Records from a data source
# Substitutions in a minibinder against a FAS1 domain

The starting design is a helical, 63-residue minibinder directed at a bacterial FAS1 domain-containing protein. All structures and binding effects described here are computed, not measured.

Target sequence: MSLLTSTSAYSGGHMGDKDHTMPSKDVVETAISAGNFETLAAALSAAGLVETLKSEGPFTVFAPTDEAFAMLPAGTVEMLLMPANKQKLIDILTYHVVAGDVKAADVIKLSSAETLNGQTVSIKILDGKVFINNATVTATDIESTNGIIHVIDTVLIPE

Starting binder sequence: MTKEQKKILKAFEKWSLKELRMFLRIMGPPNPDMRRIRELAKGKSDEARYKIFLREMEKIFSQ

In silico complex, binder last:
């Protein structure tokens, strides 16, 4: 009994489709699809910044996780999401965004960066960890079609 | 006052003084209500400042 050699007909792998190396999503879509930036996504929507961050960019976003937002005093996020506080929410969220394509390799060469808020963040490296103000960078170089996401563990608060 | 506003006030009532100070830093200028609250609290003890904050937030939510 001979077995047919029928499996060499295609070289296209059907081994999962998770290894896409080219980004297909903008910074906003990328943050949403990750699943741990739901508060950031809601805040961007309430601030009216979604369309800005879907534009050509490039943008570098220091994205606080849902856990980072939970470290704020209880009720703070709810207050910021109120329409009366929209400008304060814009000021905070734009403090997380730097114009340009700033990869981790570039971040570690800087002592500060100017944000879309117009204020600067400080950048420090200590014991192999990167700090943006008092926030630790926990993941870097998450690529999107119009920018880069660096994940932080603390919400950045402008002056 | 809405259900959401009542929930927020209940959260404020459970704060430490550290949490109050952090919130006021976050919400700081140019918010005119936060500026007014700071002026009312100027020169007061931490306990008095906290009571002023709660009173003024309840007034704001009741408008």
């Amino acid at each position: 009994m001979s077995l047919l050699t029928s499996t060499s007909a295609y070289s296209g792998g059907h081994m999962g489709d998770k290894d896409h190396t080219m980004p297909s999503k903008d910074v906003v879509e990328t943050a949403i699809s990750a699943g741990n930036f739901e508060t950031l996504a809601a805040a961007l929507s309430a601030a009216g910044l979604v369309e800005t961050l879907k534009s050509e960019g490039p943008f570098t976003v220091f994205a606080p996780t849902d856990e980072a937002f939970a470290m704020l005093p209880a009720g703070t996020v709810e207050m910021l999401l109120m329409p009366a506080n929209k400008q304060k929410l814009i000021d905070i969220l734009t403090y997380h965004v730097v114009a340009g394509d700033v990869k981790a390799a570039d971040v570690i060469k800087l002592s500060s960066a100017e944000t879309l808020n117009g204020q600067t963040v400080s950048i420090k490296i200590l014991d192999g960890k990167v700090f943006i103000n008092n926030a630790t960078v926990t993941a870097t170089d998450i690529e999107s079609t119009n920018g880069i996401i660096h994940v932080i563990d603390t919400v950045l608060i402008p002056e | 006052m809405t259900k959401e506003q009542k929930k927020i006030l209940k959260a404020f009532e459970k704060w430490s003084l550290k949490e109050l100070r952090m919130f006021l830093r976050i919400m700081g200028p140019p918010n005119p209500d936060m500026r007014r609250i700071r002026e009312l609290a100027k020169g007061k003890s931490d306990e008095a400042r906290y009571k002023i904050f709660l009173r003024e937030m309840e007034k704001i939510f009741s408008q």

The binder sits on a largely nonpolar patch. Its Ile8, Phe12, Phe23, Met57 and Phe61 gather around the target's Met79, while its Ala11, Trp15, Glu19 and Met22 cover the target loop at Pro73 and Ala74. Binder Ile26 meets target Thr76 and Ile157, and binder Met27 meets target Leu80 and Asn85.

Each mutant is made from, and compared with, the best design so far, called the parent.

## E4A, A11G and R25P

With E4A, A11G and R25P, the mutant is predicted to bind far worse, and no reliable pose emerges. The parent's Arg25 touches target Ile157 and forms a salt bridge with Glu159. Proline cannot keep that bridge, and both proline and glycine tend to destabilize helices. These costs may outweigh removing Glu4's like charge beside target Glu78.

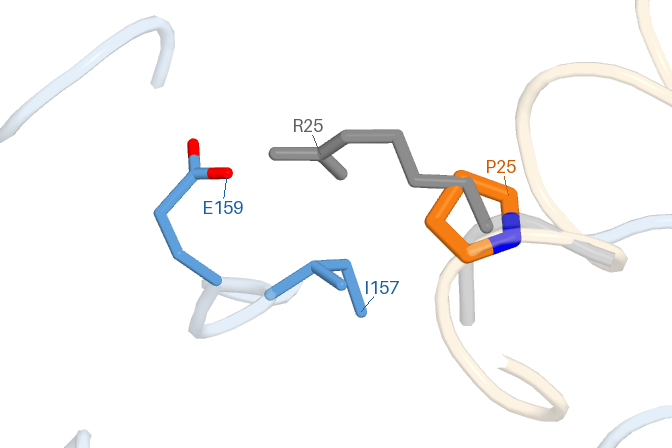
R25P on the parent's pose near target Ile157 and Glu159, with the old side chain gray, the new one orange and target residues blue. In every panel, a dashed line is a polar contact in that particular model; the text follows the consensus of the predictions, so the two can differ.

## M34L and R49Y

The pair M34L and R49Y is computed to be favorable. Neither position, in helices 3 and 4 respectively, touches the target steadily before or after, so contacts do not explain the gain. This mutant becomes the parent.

Problem requirements:
The reply must hold exactly the lines from the one containing "## M34L and R49Y" to the last line of the entries, and nothing more.

Response to the task:
## M34L and R49Y

The pair M34L and R49Y is computed to be favorable. Neither position, in helices 3 and 4 respectively, touches the target steadily before or after, so contacts do not explain the gain. This mutant becomes the parent.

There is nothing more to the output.